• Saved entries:
****************

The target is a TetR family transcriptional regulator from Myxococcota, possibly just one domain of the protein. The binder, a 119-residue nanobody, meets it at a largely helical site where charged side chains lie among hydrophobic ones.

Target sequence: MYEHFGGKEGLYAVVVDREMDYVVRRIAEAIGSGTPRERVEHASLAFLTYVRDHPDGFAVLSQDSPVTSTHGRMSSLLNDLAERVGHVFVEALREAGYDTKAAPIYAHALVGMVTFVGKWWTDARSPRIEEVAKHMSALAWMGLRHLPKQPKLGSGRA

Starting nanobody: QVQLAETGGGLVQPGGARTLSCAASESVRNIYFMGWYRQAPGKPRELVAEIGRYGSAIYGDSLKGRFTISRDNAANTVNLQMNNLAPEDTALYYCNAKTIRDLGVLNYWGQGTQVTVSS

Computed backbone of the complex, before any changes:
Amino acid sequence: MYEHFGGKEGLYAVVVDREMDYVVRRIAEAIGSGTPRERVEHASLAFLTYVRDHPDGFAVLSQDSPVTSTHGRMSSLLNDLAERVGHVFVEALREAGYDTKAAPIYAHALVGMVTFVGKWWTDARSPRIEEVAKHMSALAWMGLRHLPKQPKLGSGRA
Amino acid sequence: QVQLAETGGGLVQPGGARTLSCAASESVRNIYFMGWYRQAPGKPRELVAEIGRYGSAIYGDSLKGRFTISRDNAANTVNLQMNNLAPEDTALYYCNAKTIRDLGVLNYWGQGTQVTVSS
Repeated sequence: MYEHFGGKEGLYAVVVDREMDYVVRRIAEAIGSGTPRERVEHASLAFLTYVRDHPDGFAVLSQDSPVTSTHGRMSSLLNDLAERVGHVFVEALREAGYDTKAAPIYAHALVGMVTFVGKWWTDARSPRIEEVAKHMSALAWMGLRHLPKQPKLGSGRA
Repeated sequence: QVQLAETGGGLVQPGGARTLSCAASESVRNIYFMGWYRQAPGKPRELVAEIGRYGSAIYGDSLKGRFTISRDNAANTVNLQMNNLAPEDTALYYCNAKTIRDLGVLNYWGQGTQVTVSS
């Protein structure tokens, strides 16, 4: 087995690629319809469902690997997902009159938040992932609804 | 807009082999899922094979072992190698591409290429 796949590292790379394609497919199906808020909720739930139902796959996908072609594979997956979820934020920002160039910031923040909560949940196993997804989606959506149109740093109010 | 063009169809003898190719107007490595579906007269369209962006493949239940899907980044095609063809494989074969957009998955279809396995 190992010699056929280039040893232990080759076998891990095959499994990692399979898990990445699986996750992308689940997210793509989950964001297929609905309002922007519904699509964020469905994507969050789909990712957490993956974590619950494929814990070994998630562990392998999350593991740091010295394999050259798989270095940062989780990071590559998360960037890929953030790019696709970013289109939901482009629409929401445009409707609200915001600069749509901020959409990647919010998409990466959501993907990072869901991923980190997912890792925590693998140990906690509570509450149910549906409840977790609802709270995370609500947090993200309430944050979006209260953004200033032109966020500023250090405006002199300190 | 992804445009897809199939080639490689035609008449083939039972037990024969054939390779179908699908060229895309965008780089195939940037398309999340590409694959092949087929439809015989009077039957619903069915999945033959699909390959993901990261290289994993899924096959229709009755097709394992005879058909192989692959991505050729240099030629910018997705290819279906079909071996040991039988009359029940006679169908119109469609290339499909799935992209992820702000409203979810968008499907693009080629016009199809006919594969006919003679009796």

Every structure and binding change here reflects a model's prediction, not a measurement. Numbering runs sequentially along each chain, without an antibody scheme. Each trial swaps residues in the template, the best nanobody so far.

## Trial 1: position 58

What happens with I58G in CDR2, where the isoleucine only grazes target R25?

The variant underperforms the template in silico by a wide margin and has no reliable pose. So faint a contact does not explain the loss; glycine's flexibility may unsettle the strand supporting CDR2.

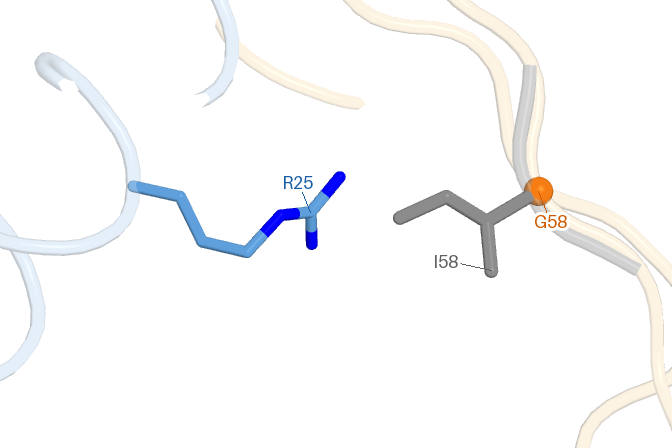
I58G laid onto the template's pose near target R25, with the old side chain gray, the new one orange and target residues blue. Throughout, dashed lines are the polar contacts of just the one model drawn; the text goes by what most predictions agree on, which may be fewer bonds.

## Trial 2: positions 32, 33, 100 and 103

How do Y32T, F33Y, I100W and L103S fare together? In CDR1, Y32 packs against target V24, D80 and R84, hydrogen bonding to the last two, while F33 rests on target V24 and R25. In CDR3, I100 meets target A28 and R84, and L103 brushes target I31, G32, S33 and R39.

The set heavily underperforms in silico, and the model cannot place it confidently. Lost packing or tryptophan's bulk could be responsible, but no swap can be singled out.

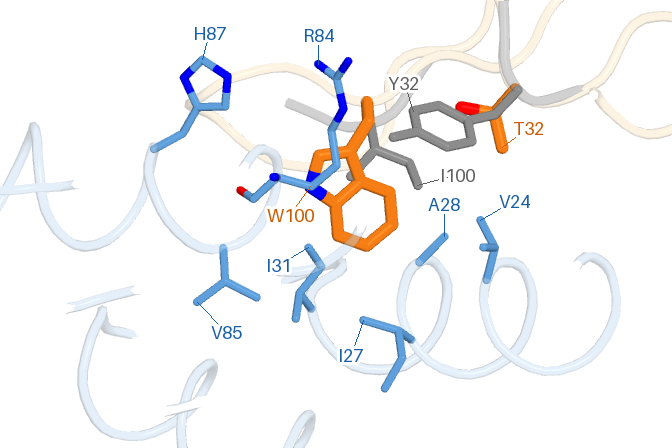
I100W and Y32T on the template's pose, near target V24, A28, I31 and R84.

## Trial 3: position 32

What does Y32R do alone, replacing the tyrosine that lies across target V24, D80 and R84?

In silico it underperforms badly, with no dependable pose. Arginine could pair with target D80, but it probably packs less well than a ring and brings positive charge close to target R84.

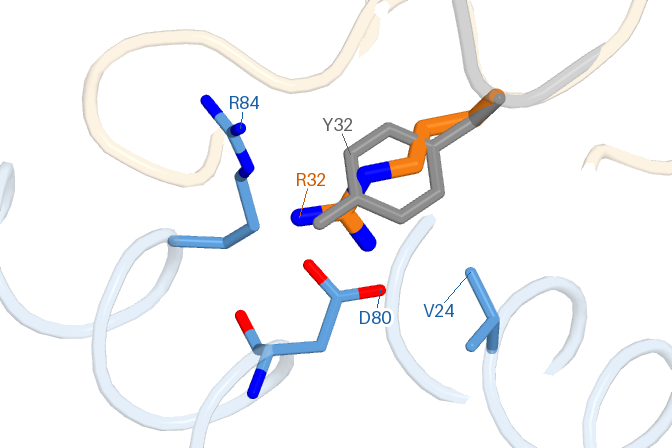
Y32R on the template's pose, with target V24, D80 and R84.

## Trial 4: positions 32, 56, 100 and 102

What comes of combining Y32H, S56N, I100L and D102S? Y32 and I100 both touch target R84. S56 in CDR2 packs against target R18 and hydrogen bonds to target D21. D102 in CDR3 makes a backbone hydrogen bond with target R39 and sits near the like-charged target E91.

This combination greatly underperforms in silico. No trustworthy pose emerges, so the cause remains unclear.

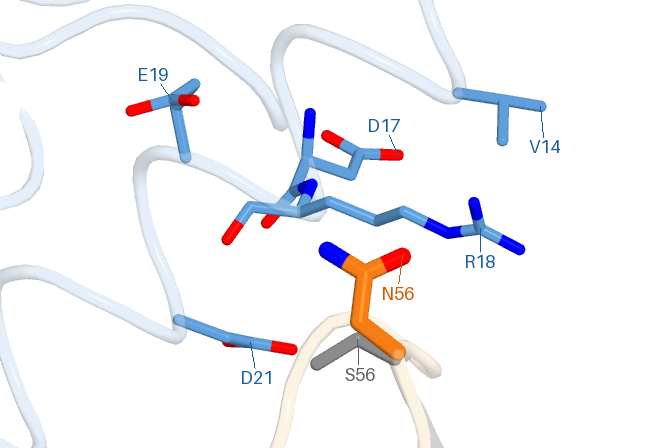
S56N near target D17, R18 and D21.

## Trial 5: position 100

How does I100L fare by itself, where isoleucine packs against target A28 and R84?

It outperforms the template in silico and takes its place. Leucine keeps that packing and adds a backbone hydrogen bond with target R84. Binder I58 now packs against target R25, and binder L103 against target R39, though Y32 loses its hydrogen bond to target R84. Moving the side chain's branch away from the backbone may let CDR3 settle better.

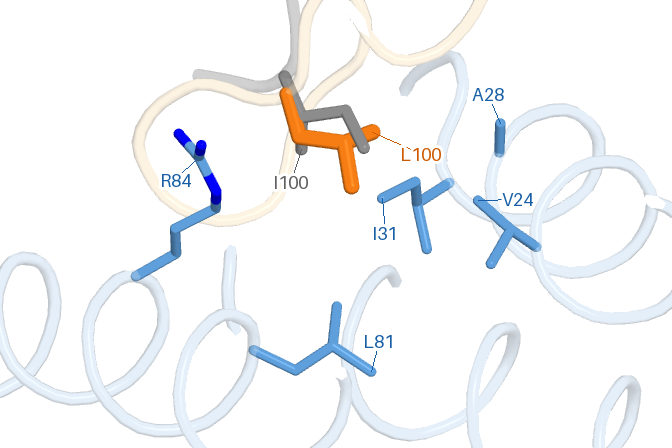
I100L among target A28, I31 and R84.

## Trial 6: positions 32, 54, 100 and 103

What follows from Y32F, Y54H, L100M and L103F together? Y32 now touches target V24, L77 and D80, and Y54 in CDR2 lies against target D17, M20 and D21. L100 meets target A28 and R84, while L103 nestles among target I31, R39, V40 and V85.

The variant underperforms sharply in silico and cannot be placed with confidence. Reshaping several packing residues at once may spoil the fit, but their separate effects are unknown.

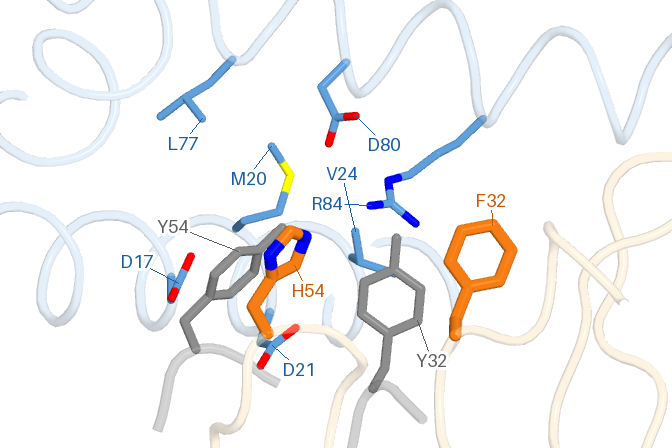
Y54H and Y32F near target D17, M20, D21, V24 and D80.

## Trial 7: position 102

****************

• YOUR GOAL: Check the entries above line by line and return each one containing the word "positions".

• TASK RESULT:
## Trial 2: positions 32, 33, 100 and 103
## Trial 4: positions 32, 56, 100 and 102
## Trial 6: positions 32, 54, 100 and 103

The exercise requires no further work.